DATA RECORDS Start Marker

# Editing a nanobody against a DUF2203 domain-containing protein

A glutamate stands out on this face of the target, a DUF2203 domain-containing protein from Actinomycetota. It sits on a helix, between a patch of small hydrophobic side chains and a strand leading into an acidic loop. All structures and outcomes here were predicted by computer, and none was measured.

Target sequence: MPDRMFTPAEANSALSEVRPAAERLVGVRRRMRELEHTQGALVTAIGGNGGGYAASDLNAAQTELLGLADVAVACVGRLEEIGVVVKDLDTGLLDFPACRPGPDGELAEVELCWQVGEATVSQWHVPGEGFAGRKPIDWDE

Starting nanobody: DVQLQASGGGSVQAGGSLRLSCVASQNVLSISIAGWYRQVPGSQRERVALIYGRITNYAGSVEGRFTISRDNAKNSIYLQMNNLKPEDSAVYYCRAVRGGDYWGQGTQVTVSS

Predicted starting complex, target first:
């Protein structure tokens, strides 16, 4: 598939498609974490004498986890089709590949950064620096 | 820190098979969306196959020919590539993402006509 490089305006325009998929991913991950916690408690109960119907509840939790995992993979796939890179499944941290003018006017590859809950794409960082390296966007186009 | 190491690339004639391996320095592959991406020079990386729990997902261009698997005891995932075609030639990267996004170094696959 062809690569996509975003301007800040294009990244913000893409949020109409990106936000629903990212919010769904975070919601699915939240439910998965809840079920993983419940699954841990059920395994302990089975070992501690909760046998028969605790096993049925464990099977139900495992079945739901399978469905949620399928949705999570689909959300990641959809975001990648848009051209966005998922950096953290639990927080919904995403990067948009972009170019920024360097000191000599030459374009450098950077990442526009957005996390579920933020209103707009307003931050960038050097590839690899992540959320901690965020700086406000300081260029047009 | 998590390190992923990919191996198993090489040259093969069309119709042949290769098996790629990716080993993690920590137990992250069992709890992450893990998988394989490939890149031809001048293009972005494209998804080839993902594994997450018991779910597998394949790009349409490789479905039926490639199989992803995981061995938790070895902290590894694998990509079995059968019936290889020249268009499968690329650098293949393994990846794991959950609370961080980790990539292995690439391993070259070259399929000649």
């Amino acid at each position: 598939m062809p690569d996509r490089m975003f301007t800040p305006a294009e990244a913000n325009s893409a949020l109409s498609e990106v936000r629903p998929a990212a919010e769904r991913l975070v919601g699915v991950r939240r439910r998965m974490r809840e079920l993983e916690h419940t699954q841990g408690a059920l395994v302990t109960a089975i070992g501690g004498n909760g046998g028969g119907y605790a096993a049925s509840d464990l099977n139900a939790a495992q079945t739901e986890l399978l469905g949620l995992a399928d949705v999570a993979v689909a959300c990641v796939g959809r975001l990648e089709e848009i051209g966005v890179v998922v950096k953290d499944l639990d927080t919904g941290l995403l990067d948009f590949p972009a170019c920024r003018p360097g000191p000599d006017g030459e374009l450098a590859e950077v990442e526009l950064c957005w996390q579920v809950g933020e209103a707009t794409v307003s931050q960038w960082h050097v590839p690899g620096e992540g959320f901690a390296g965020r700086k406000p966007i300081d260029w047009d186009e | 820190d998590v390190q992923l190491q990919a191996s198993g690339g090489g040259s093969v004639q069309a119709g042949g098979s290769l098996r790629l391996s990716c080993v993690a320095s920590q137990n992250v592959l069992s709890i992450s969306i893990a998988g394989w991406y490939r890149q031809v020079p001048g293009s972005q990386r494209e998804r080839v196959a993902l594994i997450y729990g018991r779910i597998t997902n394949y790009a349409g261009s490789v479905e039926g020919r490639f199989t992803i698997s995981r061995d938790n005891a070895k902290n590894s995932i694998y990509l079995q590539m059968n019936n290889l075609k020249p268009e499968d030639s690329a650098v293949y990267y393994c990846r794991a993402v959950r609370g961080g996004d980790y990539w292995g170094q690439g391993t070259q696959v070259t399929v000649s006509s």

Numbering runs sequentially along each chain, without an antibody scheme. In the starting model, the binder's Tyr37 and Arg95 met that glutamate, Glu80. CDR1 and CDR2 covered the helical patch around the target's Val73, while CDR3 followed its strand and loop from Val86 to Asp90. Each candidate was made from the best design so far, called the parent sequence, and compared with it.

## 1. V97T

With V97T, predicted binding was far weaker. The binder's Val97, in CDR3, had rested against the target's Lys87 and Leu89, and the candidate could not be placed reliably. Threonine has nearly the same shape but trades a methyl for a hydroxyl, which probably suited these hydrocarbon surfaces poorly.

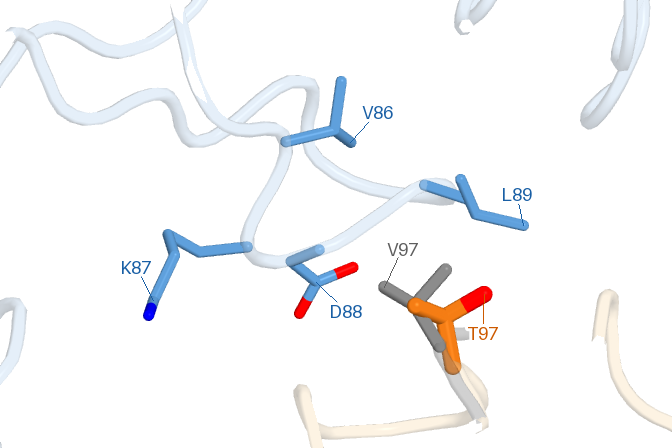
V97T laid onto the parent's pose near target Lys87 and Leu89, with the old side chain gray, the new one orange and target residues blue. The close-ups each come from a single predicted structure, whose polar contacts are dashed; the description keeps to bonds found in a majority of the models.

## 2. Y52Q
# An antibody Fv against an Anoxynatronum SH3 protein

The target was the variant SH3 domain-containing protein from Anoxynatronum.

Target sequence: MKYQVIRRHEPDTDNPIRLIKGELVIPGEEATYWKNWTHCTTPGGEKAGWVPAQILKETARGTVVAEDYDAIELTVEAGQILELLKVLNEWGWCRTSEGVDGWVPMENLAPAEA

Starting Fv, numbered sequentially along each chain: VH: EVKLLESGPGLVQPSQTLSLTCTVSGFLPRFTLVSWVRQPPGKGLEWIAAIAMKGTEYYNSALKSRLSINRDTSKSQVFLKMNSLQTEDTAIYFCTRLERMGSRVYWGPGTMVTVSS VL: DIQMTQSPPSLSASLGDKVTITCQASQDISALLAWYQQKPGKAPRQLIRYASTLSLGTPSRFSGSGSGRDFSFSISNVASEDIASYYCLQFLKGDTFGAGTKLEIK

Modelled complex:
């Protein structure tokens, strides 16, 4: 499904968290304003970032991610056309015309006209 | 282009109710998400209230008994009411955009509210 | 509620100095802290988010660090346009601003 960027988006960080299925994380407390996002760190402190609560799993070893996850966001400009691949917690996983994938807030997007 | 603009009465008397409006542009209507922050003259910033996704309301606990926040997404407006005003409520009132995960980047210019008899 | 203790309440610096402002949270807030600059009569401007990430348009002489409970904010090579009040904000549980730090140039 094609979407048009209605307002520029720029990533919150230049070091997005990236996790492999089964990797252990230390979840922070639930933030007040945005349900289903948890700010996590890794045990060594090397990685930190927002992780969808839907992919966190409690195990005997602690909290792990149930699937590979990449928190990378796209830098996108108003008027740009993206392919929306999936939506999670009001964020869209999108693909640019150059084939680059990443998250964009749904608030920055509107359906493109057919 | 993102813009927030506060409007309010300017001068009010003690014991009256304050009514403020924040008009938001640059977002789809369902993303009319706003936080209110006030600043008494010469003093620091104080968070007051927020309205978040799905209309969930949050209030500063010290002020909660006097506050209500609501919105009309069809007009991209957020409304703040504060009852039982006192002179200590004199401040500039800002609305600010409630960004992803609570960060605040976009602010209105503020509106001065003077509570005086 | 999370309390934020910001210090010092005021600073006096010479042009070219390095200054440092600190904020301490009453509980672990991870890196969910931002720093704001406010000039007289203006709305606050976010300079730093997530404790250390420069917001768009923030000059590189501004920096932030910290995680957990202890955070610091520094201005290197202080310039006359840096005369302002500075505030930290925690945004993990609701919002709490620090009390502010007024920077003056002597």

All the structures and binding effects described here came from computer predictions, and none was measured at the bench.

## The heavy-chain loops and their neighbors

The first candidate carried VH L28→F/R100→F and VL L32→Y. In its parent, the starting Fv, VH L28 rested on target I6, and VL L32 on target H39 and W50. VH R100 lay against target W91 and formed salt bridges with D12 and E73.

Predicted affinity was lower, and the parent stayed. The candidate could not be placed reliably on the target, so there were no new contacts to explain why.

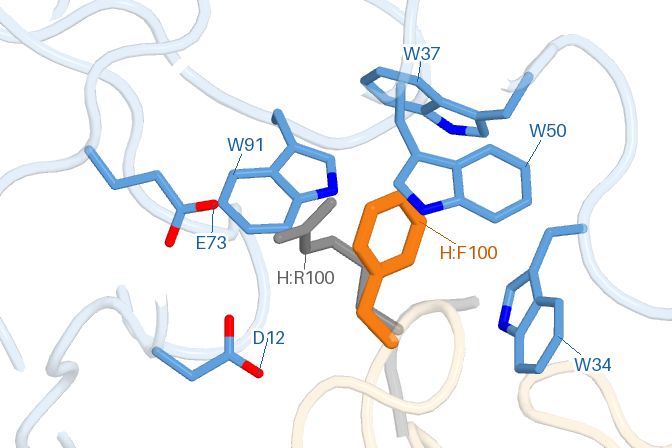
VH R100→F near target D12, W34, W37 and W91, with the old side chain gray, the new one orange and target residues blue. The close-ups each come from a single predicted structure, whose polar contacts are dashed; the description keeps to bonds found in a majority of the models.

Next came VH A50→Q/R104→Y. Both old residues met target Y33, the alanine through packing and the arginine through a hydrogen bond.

DATA RECORDS End Marker

Copy the lines of the entries above that mention "orange".

◆ **SOLUTION TO THE PROBLEM**
V97T laid onto the parent's pose near target Lys87 and Leu89, with the old side chain gray, the new one orange and target residues blue. The close-ups each come from a single predicted structure, whose polar contacts are dashed; the description keeps to bonds found in a majority of the models.
VH R100→F near target D12, W34, W37 and W91, with the old side chain gray, the new one orange and target residues blue. The close-ups each come from a single predicted structure, whose polar contacts are dashed; the description keeps to bonds found in a majority of the models.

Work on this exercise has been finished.